Assignment: Retype every entry exactly, character for character.

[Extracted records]
:::
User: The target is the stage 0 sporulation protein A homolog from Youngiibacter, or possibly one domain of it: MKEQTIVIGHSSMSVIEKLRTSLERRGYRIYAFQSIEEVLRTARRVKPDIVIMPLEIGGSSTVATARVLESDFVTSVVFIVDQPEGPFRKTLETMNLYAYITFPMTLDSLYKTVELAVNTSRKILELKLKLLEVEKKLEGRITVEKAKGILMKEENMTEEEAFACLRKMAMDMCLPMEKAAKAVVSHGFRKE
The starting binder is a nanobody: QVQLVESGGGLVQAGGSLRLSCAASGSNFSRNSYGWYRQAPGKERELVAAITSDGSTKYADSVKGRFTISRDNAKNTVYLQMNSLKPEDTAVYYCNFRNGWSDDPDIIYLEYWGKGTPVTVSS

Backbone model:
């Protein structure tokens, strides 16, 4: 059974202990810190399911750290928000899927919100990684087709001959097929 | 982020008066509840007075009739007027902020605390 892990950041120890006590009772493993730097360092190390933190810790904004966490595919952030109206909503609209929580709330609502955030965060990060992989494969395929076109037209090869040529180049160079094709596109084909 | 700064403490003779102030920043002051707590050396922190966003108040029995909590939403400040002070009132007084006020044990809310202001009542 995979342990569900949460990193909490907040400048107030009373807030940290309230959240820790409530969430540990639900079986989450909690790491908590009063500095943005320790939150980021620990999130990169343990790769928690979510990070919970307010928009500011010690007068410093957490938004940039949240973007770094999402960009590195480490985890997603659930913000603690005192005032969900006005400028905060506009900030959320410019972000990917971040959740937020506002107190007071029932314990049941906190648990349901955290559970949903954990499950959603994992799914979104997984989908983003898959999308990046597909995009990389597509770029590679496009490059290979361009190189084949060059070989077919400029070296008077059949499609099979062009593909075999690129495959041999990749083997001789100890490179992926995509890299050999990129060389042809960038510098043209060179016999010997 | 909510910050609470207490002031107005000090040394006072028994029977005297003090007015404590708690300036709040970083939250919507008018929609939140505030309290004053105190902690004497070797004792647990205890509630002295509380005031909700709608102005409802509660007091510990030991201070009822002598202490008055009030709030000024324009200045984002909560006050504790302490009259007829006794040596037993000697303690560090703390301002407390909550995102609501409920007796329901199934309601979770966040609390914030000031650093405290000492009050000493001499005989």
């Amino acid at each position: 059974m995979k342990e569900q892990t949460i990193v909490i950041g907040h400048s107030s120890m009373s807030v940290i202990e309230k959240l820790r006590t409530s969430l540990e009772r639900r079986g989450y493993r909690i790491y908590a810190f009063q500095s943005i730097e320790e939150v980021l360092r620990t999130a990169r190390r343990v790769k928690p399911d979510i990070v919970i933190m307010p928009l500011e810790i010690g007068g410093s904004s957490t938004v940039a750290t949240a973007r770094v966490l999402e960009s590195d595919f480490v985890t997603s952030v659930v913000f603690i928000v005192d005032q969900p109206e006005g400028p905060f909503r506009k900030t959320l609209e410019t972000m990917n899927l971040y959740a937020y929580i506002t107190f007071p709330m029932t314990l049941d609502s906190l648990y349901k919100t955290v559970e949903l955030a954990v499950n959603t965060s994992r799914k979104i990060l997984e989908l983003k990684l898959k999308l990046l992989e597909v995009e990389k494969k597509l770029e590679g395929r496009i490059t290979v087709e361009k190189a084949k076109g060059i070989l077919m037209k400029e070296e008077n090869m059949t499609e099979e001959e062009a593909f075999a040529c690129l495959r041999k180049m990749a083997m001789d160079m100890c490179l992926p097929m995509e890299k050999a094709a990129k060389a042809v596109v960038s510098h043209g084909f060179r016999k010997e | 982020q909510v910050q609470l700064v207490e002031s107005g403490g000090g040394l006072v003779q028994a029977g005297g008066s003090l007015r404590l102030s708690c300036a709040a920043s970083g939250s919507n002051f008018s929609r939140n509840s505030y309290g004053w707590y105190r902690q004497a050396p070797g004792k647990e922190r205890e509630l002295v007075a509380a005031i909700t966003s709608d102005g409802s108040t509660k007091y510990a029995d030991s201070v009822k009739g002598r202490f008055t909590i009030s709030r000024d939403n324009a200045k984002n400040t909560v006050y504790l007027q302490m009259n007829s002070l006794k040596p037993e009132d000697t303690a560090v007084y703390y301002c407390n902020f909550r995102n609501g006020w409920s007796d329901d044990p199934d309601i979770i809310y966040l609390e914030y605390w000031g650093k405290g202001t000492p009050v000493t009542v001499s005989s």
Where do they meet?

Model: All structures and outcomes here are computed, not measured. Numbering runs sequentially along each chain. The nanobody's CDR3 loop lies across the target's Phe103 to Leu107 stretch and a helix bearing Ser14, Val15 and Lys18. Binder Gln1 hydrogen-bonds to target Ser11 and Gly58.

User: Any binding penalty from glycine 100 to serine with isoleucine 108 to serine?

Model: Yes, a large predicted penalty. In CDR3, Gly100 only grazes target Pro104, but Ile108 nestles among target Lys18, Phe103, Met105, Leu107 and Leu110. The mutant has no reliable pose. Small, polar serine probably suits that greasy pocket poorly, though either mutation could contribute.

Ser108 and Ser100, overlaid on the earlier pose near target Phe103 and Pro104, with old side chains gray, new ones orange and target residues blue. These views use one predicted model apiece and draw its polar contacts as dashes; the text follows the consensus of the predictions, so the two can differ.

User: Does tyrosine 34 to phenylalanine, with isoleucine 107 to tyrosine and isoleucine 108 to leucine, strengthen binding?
:::
Written answer:
User: The target is the stage 0 sporulation protein A homolog from Youngiibacter, or possibly one domain of it: MKEQTIVIGHSSMSVIEKLRTSLERRGYRIYAFQSIEEVLRTARRVKPDIVIMPLEIGGSSTVATARVLESDFVTSVVFIVDQPEGPFRKTLETMNLYAYITFPMTLDSLYKTVELAVNTSRKILELKLKLLEVEKKLEGRITVEKAKGILMKEENMTEEEAFACLRKMAMDMCLPMEKAAKAVVSHGFRKE
The starting binder is a nanobody: QVQLVESGGGLVQAGGSLRLSCAASGSNFSRNSYGWYRQAPGKERELVAAITSDGSTKYADSVKGRFTISRDNAKNTVYLQMNSLKPEDTAVYYCNFRNGWSDDPDIIYLEYWGKGTPVTVSS

Backbone model:
């Protein structure tokens, strides 16, 4: 059974202990810190399911750290928000899927919100990684087709001959097929 | 982020008066509840007075009739007027902020605390 892990950041120890006590009772493993730097360092190390933190810790904004966490595919952030109206909503609209929580709330609502955030965060990060992989494969395929076109037209090869040529180049160079094709596109084909 | 700064403490003779102030920043002051707590050396922190966003108040029995909590939403400040002070009132007084006020044990809310202001009542 995979342990569900949460990193909490907040400048107030009373807030940290309230959240820790409530969430540990639900079986989450909690790491908590009063500095943005320790939150980021620990999130990169343990790769928690979510990070919970307010928009500011010690007068410093957490938004940039949240973007770094999402960009590195480490985890997603659930913000603690005192005032969900006005400028905060506009900030959320410019972000990917971040959740937020506002107190007071029932314990049941906190648990349901955290559970949903954990499950959603994992799914979104997984989908983003898959999308990046597909995009990389597509770029590679496009490059290979361009190189084949060059070989077919400029070296008077059949499609099979062009593909075999690129495959041999990749083997001789100890490179992926995509890299050999990129060389042809960038510098043209060179016999010997 | 909510910050609470207490002031107005000090040394006072028994029977005297003090007015404590708690300036709040970083939250919507008018929609939140505030309290004053105190902690004497070797004792647990205890509630002295509380005031909700709608102005409802509660007091510990030991201070009822002598202490008055009030709030000024324009200045984002909560006050504790302490009259007829006794040596037993000697303690560090703390301002407390909550995102609501409920007796329901199934309601979770966040609390914030000031650093405290000492009050000493001499005989």
């Amino acid at each position: 059974m995979k342990e569900q892990t949460i990193v909490i950041g907040h400048s107030s120890m009373s807030v940290i202990e309230k959240l820790r006590t409530s969430l540990e009772r639900r079986g989450y493993r909690i790491y908590a810190f009063q500095s943005i730097e320790e939150v980021l360092r620990t999130a990169r190390r343990v790769k928690p399911d979510i990070v919970i933190m307010p928009l500011e810790i010690g007068g410093s904004s957490t938004v940039a750290t949240a973007r770094v966490l999402e960009s590195d595919f480490v985890t997603s952030v659930v913000f603690i928000v005192d005032q969900p109206e006005g400028p905060f909503r506009k900030t959320l609209e410019t972000m990917n899927l971040y959740a937020y929580i506002t107190f007071p709330m029932t314990l049941d609502s906190l648990y349901k919100t955290v559970e949903l955030a954990v499950n959603t965060s994992r799914k979104i990060l997984e989908l983003k990684l898959k999308l990046l992989e597909v995009e990389k494969k597509l770029e590679g395929r496009i490059t290979v087709e361009k190189a084949k076109g060059i070989l077919m037209k400029e070296e008077n090869m059949t499609e099979e001959e062009a593909f075999a040529c690129l495959r041999k180049m990749a083997m001789d160079m100890c490179l992926p097929m995509e890299k050999a094709a990129k060389a042809v596109v960038s510098h043209g084909f060179r016999k010997e | 982020q909510v910050q609470l700064v207490e002031s107005g403490g000090g040394l006072v003779q028994a029977g005297g008066s003090l007015r404590l102030s708690c300036a709040a920043s970083g939250s919507n002051f008018s929609r939140n509840s505030y309290g004053w707590y105190r902690q004497a050396p070797g004792k647990e922190r205890e509630l002295v007075a509380a005031i909700t966003s709608d102005g409802s108040t509660k007091y510990a029995d030991s201070v009822k009739g002598r202490f008055t909590i009030s709030r000024d939403n324009a200045k984002n400040t909560v006050y504790l007027q302490m009259n007829s002070l006794k040596p037993e009132d000697t303690a560090v007084y703390y301002c407390n902020f909550r995102n609501g006020w409920s007796d329901d044990p199934d309601i979770i809310y966040l609390e914030y605390w000031g650093k405290g202001t000492p009050v000493t009542v001499s005989s």
Where do they meet?

Model: All structures and outcomes here are computed, not measured. Numbering runs sequentially along each chain. The nanobody's CDR3 loop lies across the target's Phe103 to Leu107 stretch and a helix bearing Ser14, Val15 and Lys18. Binder Gln1 hydrogen-bonds to target Ser11 and Gly58.

User: Any binding penalty from glycine 100 to serine with isoleucine 108 to serine?

Model: Yes, a large predicted penalty. In CDR3, Gly100 only grazes target Pro104, but Ile108 nestles among target Lys18, Phe103, Met105, Leu107 and Leu110. The mutant has no reliable pose. Small, polar serine probably suits that greasy pocket poorly, though either mutation could contribute.

Ser108 and Ser100, overlaid on the earlier pose near target Phe103 and Pro104, with old side chains gray, new ones orange and target residues blue. These views use one predicted model apiece and draw its polar contacts as dashes; the text follows the consensus of the predictions, so the two can differ.

User: Does tyrosine 34 to phenylalanine, with isoleucine 107 to tyrosine and isoleucine 108 to leucine, strengthen binding?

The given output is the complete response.